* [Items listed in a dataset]
========================

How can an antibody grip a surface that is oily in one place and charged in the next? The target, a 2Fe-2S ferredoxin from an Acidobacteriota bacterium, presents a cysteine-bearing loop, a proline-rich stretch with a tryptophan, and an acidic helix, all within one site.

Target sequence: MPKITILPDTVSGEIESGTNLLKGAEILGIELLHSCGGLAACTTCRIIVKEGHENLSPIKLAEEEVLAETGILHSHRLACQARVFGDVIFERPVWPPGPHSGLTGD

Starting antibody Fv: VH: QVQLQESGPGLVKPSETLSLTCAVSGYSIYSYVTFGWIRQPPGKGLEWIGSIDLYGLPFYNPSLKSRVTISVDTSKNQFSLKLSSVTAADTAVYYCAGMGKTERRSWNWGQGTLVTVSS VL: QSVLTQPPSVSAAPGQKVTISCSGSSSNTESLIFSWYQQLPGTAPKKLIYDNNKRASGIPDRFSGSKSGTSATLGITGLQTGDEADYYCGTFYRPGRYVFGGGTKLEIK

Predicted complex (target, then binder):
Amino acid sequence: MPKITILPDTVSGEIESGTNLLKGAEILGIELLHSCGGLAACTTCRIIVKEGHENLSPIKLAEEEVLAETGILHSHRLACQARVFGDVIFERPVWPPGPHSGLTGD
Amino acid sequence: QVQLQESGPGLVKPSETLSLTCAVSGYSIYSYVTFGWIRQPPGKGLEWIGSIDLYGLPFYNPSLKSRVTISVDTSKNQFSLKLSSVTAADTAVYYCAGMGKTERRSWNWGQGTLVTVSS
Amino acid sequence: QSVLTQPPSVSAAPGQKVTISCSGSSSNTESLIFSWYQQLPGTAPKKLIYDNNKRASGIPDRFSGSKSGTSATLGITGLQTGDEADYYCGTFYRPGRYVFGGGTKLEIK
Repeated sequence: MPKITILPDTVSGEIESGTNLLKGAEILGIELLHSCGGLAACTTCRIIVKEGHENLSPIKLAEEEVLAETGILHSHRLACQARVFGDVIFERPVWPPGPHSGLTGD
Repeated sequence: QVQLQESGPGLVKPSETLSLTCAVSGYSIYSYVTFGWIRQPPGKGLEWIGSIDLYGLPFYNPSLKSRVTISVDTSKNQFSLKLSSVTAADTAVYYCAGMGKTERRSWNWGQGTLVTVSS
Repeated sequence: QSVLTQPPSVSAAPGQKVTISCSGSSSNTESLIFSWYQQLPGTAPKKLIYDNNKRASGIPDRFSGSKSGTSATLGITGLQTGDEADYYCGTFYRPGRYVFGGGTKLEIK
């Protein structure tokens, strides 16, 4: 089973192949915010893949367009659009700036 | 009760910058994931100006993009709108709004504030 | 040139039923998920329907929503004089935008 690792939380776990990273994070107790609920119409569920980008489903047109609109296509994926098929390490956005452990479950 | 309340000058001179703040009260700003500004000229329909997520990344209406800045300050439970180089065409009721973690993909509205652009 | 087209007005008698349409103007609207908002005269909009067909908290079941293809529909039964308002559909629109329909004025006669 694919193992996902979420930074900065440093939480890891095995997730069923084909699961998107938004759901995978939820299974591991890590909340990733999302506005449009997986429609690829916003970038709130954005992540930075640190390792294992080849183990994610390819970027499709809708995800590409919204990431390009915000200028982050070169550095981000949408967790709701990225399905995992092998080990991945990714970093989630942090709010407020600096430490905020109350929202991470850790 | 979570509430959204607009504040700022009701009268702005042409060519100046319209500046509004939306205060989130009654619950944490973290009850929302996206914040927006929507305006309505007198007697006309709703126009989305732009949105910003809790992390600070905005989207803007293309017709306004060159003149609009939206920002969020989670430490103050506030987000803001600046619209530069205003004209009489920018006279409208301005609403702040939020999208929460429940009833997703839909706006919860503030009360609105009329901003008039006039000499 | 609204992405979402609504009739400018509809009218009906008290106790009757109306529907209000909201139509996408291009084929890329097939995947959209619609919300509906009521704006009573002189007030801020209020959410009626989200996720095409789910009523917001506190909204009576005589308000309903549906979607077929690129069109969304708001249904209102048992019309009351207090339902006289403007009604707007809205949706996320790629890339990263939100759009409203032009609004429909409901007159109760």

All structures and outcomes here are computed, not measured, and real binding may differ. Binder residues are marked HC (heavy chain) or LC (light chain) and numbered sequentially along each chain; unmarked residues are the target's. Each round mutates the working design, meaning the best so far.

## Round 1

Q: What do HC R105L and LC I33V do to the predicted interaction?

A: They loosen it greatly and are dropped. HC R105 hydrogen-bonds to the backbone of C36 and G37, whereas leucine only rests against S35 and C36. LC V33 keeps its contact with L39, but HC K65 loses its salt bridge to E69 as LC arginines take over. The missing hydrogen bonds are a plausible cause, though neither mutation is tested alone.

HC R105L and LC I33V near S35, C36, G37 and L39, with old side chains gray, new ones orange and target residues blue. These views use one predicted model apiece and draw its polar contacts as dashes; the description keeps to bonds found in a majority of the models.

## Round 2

========================

* [Task prompt]
If a line above holds the string "residues", return it as it stands.

* [Exercise solution]
All structures and outcomes here are computed, not measured, and real binding may differ. Binder residues are marked HC (heavy chain) or LC (light chain) and numbered sequentially along each chain; unmarked residues are the target's. Each round mutates the working design, meaning the best so far.
HC R105L and LC I33V near S35, C36, G37 and L39, with old side chains gray, new ones orange and target residues blue. These views use one predicted model apiece and draw its polar contacts as dashes; the description keeps to bonds found in a majority of the models.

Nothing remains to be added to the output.